Cuando todo apuntaba a una eliminación temprana, una combinación de resultados en la última jornada permitió al conjunto dirigido por Carlos Cariño colarse a los dieciseisavos de final, pese a haber ganado solo uno de sus tres partidos en la fase de grupos.
El Tricolor firmó una primera ronda irregular: cayó 1-2 ante Corea del Sur en su debut, venció 1-0 a Costa de Marfil, y cerró con una derrota 3-1 frente a Suiza. Con apenas tres puntos y una diferencia de -2, México finalizó tercero del Grupo F, detrás de los suizos y los coreanos, ambos con 7 unidades.
Pese a la escasa cosecha, el combinado nacional logró clasificar como uno de los ocho mejores terceros lugares, un formato posible gracias a la ampliación del torneo a 48 selecciones por primera vez en su historia.
La suerte también jugó su papel, pero el reglamento de juego limpio (Fair Play) terminó siendo decisivo. México empató en puntos y diferencia de goles con Arabia Saudita, pero avanzó gracias a su mejor conducta disciplinaria: el Tri acumuló 7 tarjetas amarillas, dos menos que los árabes, quienes además sumaron dos expulsiones.
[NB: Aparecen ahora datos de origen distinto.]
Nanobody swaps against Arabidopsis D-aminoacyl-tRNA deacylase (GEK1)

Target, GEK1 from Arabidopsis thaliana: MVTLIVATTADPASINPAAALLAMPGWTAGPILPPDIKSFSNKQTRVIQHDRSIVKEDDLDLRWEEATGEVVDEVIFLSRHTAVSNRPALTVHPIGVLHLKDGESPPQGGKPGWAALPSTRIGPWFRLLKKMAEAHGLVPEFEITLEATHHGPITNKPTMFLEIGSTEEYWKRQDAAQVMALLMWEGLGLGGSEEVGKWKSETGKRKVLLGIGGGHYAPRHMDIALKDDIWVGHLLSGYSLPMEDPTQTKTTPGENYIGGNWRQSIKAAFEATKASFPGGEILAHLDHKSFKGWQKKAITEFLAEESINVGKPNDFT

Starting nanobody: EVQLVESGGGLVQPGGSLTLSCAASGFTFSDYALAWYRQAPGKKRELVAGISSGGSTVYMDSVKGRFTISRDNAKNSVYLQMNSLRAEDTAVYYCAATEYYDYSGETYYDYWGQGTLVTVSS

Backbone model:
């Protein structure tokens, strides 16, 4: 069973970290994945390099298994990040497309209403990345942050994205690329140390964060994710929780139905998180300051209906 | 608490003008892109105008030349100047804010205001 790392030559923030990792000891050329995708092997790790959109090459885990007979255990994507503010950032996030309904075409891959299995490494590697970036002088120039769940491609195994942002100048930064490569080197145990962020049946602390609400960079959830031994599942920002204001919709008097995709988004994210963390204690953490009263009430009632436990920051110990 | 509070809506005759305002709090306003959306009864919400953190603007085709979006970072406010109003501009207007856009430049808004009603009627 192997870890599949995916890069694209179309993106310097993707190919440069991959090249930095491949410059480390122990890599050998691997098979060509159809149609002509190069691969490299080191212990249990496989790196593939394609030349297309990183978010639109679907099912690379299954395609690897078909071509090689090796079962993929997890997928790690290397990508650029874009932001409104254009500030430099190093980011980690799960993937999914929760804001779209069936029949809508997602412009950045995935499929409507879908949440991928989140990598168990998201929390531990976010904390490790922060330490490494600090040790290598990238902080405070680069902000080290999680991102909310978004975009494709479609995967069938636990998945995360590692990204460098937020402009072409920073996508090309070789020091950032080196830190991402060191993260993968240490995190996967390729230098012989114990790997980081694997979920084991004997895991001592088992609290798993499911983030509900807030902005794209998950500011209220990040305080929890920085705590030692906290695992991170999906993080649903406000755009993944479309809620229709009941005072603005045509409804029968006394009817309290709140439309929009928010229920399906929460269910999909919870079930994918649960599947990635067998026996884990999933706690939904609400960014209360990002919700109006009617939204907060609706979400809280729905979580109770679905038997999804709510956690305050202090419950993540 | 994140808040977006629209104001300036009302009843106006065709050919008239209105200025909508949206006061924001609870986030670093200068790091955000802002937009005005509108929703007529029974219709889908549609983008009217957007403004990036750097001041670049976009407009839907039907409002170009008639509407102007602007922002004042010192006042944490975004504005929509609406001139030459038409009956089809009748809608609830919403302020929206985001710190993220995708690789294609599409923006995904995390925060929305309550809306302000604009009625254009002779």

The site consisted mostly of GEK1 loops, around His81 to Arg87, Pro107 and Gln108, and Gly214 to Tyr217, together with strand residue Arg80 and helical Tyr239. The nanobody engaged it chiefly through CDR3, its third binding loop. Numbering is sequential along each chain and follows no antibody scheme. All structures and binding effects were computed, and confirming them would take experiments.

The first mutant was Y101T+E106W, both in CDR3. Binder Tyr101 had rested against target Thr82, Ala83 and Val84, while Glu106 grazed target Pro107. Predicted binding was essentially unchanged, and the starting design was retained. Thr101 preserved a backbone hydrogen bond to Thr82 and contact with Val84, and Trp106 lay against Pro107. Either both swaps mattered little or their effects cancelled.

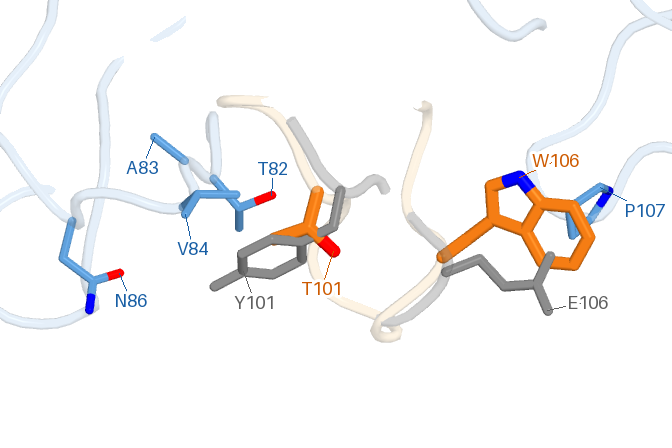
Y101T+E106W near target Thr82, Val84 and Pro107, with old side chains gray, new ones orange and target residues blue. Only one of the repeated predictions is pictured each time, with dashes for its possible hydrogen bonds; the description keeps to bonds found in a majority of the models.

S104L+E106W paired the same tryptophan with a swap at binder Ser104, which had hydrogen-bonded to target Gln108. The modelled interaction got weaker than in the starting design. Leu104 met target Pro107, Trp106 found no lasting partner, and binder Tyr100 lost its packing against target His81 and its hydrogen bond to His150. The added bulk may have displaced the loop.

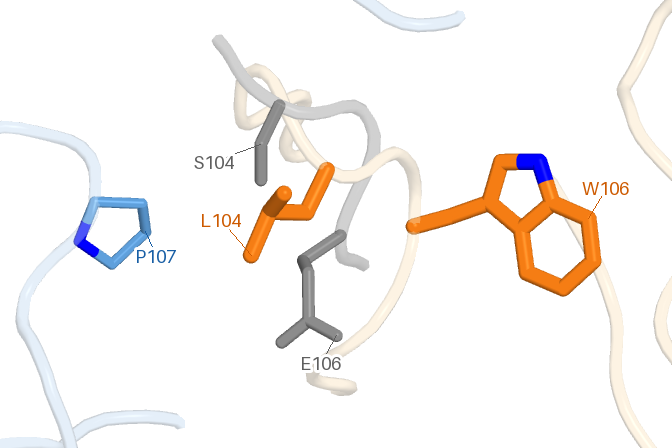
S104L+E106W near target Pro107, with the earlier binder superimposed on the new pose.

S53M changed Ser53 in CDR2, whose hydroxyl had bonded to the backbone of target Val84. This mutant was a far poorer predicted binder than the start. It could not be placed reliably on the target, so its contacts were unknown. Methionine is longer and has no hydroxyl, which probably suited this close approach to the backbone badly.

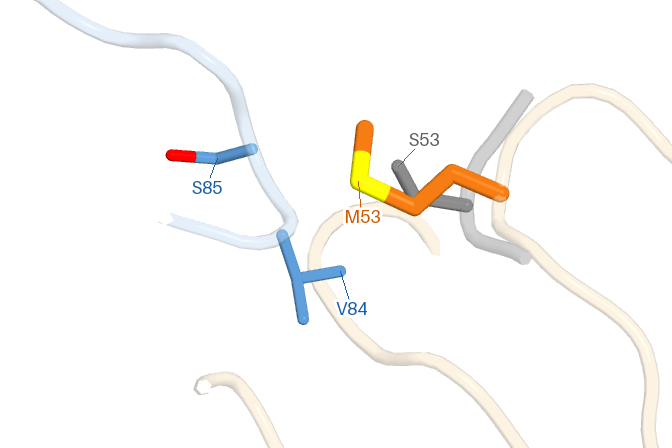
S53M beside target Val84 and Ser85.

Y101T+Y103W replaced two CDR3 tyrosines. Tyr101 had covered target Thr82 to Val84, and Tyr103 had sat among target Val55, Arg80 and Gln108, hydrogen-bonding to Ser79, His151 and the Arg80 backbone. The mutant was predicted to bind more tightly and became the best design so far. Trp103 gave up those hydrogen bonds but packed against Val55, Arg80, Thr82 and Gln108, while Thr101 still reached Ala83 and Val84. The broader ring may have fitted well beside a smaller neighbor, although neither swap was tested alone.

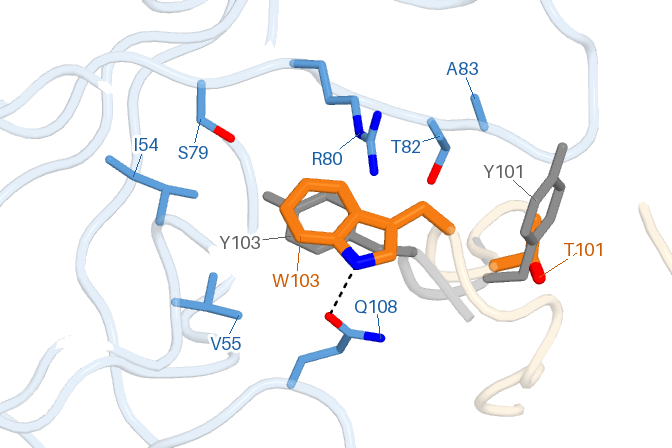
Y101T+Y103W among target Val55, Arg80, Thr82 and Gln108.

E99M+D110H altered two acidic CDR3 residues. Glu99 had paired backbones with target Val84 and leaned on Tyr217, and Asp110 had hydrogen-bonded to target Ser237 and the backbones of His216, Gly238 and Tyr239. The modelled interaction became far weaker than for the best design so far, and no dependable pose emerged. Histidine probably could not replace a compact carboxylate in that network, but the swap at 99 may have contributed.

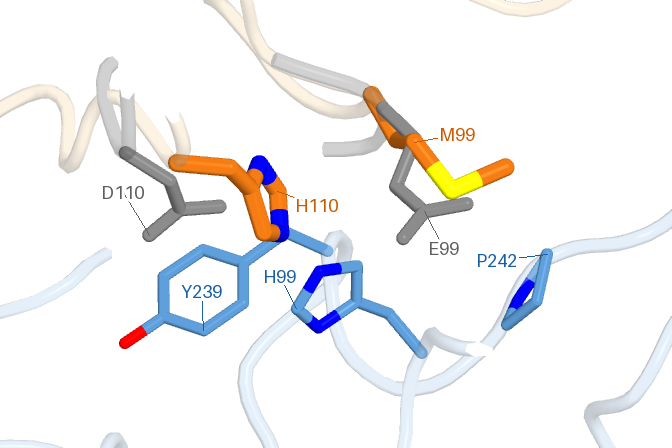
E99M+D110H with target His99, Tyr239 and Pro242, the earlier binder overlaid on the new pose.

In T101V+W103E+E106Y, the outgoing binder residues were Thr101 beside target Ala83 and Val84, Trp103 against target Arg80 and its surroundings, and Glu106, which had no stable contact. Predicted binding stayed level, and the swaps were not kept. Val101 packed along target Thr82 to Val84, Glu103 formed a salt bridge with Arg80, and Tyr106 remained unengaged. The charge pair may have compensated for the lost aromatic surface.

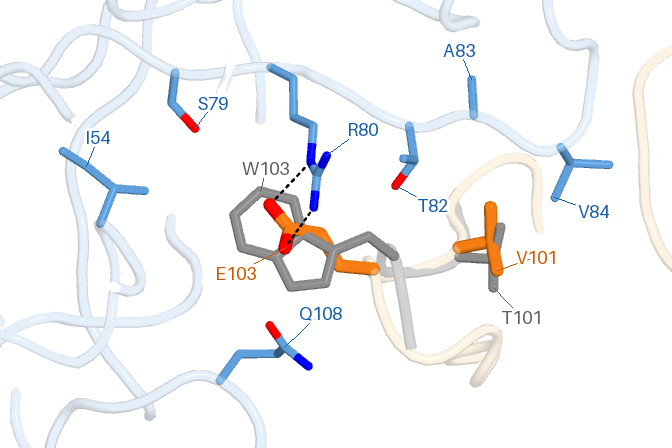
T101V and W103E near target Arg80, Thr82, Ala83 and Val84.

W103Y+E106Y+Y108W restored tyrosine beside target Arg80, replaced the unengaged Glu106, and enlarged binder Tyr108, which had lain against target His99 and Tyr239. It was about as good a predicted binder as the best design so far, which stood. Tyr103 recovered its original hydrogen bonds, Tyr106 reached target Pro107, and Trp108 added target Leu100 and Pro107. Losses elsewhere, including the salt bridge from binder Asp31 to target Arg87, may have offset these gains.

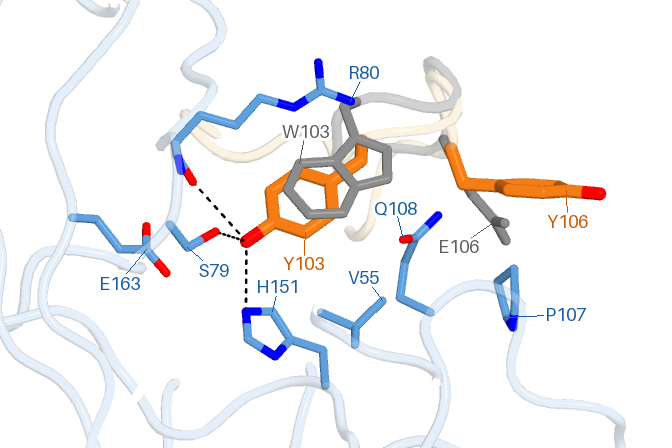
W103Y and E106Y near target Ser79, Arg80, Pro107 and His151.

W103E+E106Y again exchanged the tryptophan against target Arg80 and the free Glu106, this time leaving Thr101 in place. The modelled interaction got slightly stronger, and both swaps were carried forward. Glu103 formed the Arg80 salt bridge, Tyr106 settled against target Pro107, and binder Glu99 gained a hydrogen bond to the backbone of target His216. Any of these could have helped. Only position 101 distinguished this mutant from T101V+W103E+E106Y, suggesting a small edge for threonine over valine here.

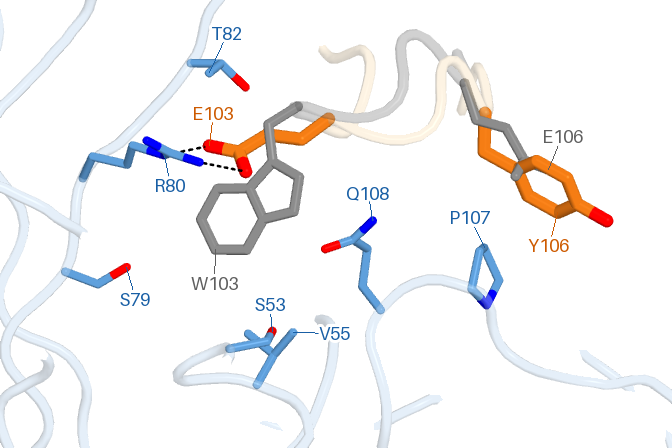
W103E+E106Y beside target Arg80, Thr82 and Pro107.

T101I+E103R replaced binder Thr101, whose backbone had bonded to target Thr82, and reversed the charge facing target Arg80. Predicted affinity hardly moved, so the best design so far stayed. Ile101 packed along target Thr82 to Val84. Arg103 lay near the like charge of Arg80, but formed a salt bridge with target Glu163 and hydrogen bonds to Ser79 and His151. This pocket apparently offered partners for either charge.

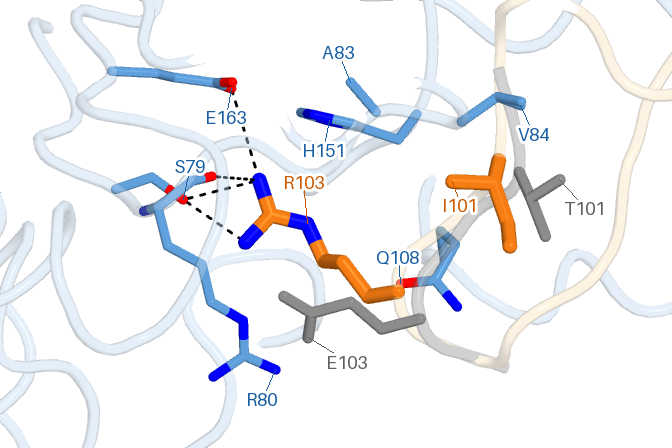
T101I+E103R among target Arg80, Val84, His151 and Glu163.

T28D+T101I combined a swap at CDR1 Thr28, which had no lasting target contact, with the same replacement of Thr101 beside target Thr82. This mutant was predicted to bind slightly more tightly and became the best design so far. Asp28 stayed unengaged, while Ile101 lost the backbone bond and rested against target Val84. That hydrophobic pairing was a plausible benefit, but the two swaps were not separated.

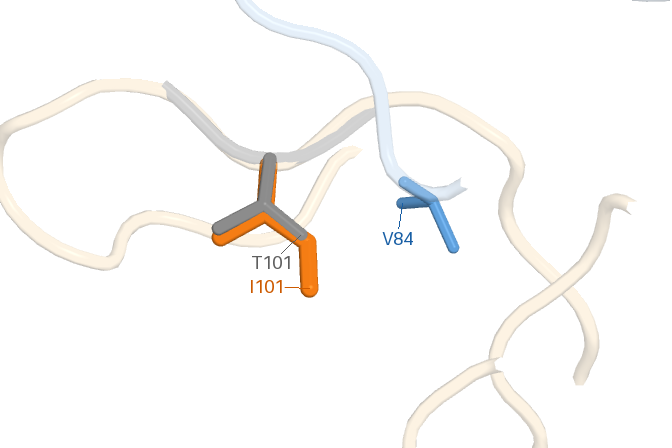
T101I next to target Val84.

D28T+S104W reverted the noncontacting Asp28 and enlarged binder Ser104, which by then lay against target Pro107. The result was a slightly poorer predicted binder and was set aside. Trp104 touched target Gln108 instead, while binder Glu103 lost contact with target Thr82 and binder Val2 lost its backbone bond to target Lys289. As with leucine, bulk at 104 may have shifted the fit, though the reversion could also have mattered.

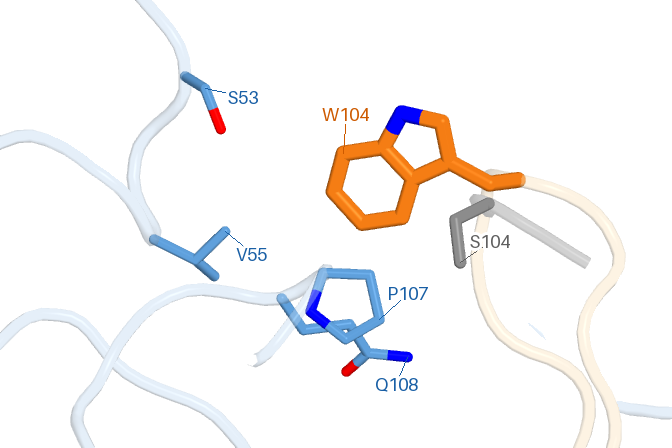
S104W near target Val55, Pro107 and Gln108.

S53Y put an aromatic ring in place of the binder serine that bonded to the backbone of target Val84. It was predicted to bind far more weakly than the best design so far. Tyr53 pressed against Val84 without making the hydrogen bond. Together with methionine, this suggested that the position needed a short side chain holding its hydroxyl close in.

Ese detalle permitió al equipo mexicano obtener el último boleto disponible a la ronda de eliminación directa.
Con apenas tres puntos en el bolsillo, México mantiene viva la esperanza en el Mundial Sub-17 y buscará dar un golpe de autoridad en los dieciseisavos de final, donde intentará recuperar la identidad que históricamente ha caracterizado a sus selecciones juveniles.